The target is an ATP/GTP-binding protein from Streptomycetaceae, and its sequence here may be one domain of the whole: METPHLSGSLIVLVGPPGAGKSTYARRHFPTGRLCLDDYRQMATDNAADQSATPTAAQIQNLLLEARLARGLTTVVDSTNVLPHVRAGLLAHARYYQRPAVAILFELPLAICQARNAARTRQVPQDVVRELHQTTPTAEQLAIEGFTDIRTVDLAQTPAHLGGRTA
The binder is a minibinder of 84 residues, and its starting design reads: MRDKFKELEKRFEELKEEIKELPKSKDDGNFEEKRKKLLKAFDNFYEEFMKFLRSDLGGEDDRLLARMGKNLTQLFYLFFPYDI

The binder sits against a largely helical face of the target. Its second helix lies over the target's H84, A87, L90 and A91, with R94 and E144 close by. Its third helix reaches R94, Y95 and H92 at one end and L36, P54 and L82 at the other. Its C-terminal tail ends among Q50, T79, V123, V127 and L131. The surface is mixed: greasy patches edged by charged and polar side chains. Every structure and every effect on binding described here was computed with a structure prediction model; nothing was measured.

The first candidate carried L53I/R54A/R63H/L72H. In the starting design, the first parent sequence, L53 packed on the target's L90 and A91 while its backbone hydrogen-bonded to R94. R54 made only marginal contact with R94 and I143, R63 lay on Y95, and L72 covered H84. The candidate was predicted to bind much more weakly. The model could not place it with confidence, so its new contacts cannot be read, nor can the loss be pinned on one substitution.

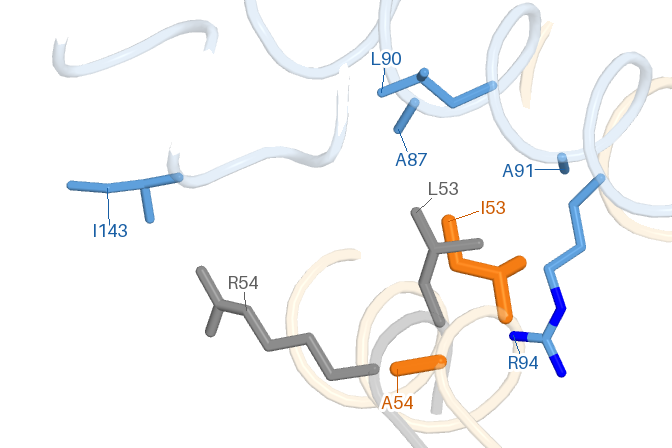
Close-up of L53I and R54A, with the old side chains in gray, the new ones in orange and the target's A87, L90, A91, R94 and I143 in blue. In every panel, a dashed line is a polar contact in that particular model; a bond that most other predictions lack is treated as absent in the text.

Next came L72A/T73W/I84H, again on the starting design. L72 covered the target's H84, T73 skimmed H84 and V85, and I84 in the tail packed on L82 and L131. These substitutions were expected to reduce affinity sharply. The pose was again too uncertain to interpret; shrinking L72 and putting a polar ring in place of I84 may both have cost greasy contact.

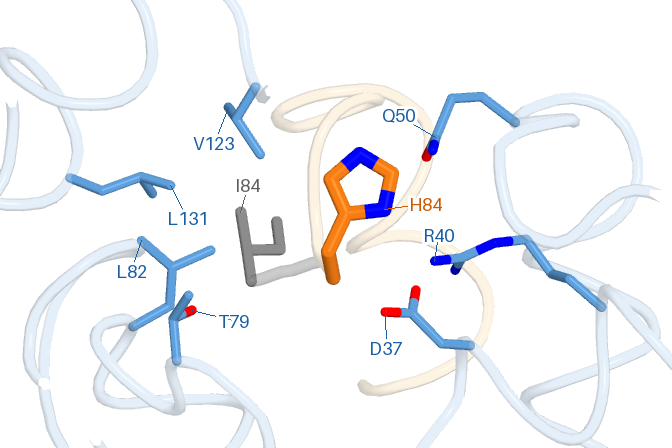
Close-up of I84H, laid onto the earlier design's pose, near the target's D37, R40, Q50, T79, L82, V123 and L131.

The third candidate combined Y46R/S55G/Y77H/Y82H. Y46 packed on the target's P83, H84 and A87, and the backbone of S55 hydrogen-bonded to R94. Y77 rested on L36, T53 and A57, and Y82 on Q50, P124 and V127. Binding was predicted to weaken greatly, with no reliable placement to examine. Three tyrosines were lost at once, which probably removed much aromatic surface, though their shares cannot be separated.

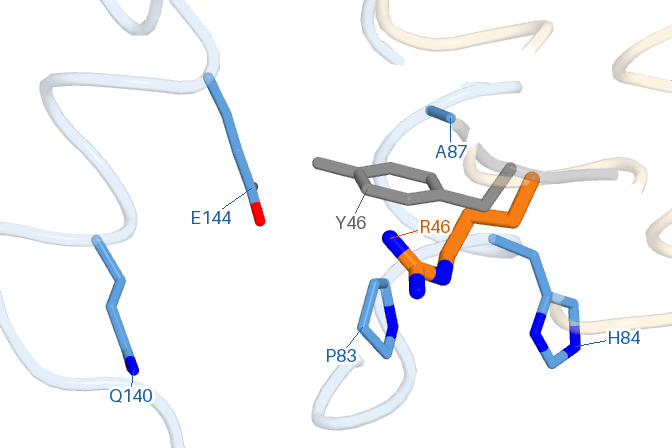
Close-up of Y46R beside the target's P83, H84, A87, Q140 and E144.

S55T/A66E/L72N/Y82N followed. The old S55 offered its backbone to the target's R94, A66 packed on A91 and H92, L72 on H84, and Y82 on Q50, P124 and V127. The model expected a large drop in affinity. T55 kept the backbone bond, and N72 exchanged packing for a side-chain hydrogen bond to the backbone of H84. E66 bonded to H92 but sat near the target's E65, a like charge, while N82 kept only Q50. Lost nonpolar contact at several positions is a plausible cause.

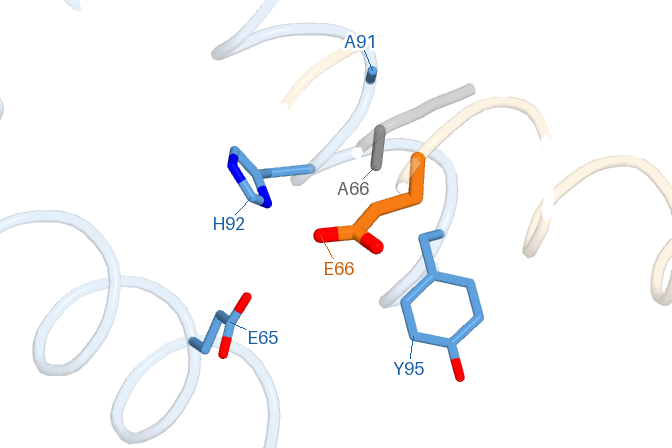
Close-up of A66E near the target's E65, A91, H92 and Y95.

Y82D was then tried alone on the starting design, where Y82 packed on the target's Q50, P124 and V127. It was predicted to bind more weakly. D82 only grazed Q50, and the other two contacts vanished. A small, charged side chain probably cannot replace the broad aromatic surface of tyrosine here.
....
The lines above, from the start of the records through the one containing "The binder is", are to be printed exactly, and nothing else is to be included.

The target is an ATP/GTP-binding protein from Streptomycetaceae, and its sequence here may be one domain of the whole: METPHLSGSLIVLVGPPGAGKSTYARRHFPTGRLCLDDYRQMATDNAADQSATPTAAQIQNLLLEARLARGLTTVVDSTNVLPHVRAGLLAHARYYQRPAVAILFELPLAICQARNAARTRQVPQDVVRELHQTTPTAEQLAIEGFTDIRTVDLAQTPAHLGGRTA
The binder is a minibinder of 84 residues, and its starting design reads: MRDKFKELEKRFEELKEEIKELPKSKDDGNFEEKRKKLLKAFDNFYEEFMKFLRSDLGGEDDRLLARMGKNLTQLFYLFFPYDI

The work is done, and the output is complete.